Back in the early days of the debate around the Affordable Care Act, a sizable proportion of the discussion was centered around what the ACA’s critics called “death panels”—groups of bureaucrats that were supposed to decide who does and does not get health care. And while death panels turned out to be a complete fabrication—there is no part of the ACA that specifies anything resembling such a thing—the whole scare indirectly raised questions that are worth thinking about. The reason the idea of death panels is so abhorrent is that we’re placing in the hands of a small group of officials the power to decide who lives. But as a collective and as individuals, we are endlessly and inevitably confronted with life-or-death choices, even if our terror of that responsibility prevents us from seeing them that way.

Congress is a prime example of a group that we don’t think of as a death panel, though that role is implicit in its mission. With the trillions of dollars it gets to allocate, our legislature has the power to do a lot in the name of saving the lives and protecting the total well-being of the citizens it represents. But you can hardly argue that it has devoted itself maximally to this charge. And even if it were devoting itself maximally towards the protection of its constituents’ lives, it would be constantly forced to make the decision between one person’s life versus another’s. A life-or-death decision is implicit in every allocation Congress makes—every dollar that gets spent on farm subsidies is a dollar that doesn’t get spent on health care or feeding the starving.

If you think about it, this argument applies equally well to us individually. Every time we buy a Macbook, say, we are making a choice not to spend the $1,300 to help prevent malaria or other deadly but easily avoidable diseases that plague the developing world. It might not seem like a Macbook means the difference between life and death, but the numbers aren’t actually too far off. One of the most effective charities, by a number of estimates, is the Against Malaria Foundation (AMF), which uses the donations it receives to distribute mosquito nets in the developing world. GiveWell, an independent charity evaluator, estimates that AMF spends on average $3,400 per life it saves.

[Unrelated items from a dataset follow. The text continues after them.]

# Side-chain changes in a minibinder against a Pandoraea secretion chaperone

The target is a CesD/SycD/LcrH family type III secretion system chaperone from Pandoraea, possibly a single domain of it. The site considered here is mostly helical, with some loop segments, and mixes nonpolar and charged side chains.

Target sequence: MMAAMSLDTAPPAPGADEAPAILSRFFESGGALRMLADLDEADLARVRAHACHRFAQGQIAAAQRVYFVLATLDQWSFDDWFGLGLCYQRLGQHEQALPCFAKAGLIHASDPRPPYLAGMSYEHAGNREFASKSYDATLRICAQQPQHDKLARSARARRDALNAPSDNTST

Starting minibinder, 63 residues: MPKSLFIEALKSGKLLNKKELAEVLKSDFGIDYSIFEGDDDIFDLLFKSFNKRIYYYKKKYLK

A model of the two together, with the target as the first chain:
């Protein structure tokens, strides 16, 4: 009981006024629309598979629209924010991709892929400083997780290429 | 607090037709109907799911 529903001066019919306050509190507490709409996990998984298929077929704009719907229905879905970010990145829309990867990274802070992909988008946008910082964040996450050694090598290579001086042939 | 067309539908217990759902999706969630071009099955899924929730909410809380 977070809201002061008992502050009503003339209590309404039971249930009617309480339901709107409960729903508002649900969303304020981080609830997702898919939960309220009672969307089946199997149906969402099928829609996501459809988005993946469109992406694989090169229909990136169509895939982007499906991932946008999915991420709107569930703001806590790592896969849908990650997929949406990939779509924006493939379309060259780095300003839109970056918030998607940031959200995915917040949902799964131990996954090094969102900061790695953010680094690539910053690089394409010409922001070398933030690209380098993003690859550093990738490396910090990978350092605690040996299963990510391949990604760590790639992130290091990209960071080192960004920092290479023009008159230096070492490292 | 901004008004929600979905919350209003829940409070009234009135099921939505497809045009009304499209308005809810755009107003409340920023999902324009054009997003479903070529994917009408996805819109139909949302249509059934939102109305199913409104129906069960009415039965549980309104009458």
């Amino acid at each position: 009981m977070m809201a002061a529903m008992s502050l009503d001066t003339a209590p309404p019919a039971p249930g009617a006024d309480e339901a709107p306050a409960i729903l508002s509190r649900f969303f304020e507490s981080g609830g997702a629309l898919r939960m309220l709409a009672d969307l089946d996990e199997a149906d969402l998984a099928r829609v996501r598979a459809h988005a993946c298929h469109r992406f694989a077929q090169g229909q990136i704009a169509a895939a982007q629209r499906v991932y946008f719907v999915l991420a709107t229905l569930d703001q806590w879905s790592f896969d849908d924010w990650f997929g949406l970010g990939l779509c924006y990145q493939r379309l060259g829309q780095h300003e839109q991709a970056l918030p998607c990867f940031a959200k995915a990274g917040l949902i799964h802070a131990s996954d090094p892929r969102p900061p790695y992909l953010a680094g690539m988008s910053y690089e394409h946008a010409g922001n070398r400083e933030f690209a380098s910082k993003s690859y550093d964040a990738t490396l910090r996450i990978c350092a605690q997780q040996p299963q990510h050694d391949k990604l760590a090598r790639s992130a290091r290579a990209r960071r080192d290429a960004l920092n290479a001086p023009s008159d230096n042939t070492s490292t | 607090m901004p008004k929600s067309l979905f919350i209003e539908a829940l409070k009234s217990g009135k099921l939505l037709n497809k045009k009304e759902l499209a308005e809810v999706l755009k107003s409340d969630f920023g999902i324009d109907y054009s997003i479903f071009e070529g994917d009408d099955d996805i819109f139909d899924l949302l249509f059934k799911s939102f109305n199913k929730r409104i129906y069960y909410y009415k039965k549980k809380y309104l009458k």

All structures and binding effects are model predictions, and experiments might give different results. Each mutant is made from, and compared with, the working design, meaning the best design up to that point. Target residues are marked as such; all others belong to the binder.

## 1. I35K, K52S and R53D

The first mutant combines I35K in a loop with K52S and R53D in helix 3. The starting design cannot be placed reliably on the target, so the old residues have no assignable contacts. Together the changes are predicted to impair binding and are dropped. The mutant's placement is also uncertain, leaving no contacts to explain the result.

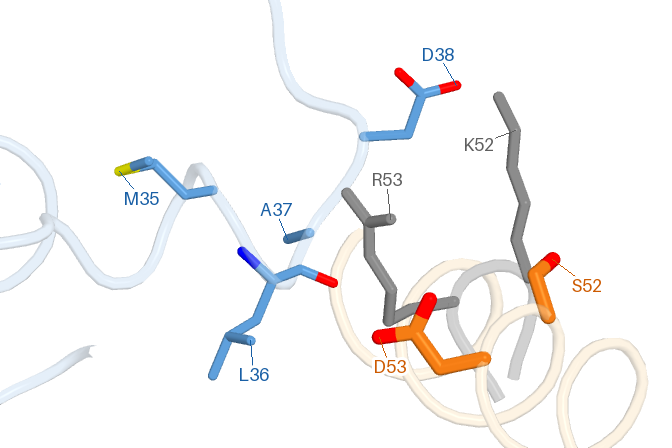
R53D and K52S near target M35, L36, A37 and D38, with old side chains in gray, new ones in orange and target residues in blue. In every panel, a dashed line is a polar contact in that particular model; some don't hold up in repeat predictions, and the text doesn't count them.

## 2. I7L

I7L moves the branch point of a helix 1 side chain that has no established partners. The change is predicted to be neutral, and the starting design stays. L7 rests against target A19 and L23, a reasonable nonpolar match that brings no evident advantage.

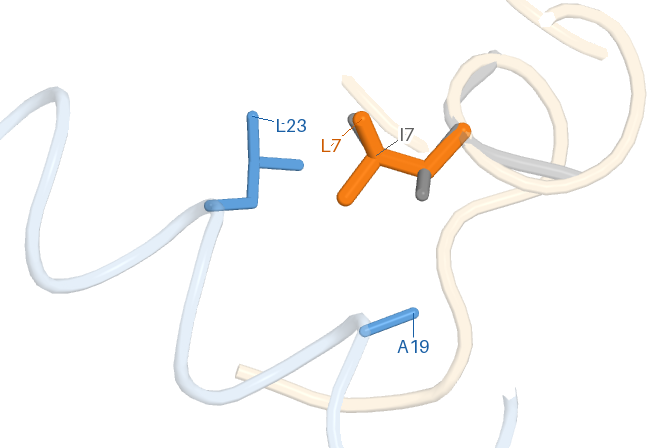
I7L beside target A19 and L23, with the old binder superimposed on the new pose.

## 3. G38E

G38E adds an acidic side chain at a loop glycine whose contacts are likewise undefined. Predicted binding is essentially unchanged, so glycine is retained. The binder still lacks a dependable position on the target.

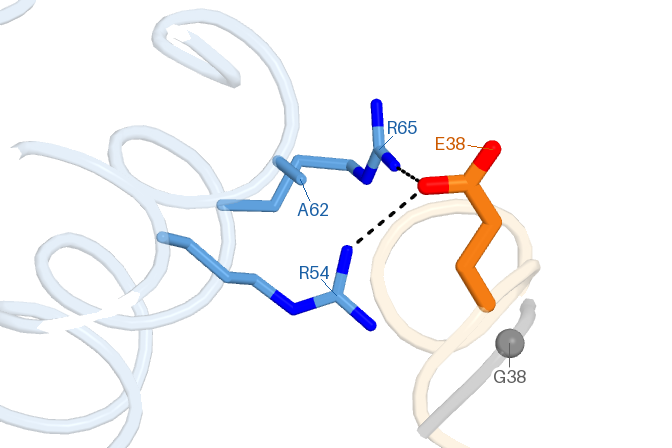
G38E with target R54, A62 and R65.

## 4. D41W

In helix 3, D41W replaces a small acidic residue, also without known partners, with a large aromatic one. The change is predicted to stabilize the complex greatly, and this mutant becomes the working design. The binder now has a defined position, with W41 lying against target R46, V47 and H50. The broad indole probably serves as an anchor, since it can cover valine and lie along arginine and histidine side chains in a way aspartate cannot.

So, every time we spend that much money for other purposes, we’re choosing a world in which one more person dies of malaria in preference to one in which that person doesn’t. We’re making the same decision that a death panel would have to make, even though the choice of someone’s death is hidden in the psychological depths of that decision. And while you may not have known that particular statistic before, you’d have a hard time convincing me that you didn’t know your money could be put to a similar life-saving use—in short, pleading ignorance doesn’t work.

A lot of people argue that we shouldn’t be held responsible for the good we could do but do not do. Choosing not to donate the $3,400 necessary to save someone’s life does not amount to condemning a person to death, they say. Maybe not. But to the extent that such a decision is a conscious one, it amounts to actively choosing between a world where one more life is saved and a world where one is not. You might object—wouldn’t always thinking about the lives that could be saved through the choices we make place an unreasonable burden on us? To this, I respond that the requirement that the demands of ethics be “reasonable,” whatever that means, has no grounds except in some deeply-held conviction that some of us feel.

The point of this whole discussion is not to say that we are all killing machines or to shame anybody that has a Macbook—for the record, I own one. Instead, I simply want to bring attention to the unexpected gravity that underlies many of the decisions we make. Sure, none of us is likely to ever do all the good that we could, but, if anything, I hope this column is a reminder of the surprising degree to which we can make others’ lives better through our own decisions.

To go back to the idea of death panels—the concept would have been unilaterally, unquestionably opposed if it had actually been in the legislation, but what everyone forgets is that a death panel-type choice is hidden in the shadows of nearly every decision that we make, especially those that we make as a collective. The question is—will we let that fact terrify us into ignoring it, or will we face the responsibility head-on?

Eugene Rabinovich is a Trinity senior. This is his second column in a biweekly series during the summer.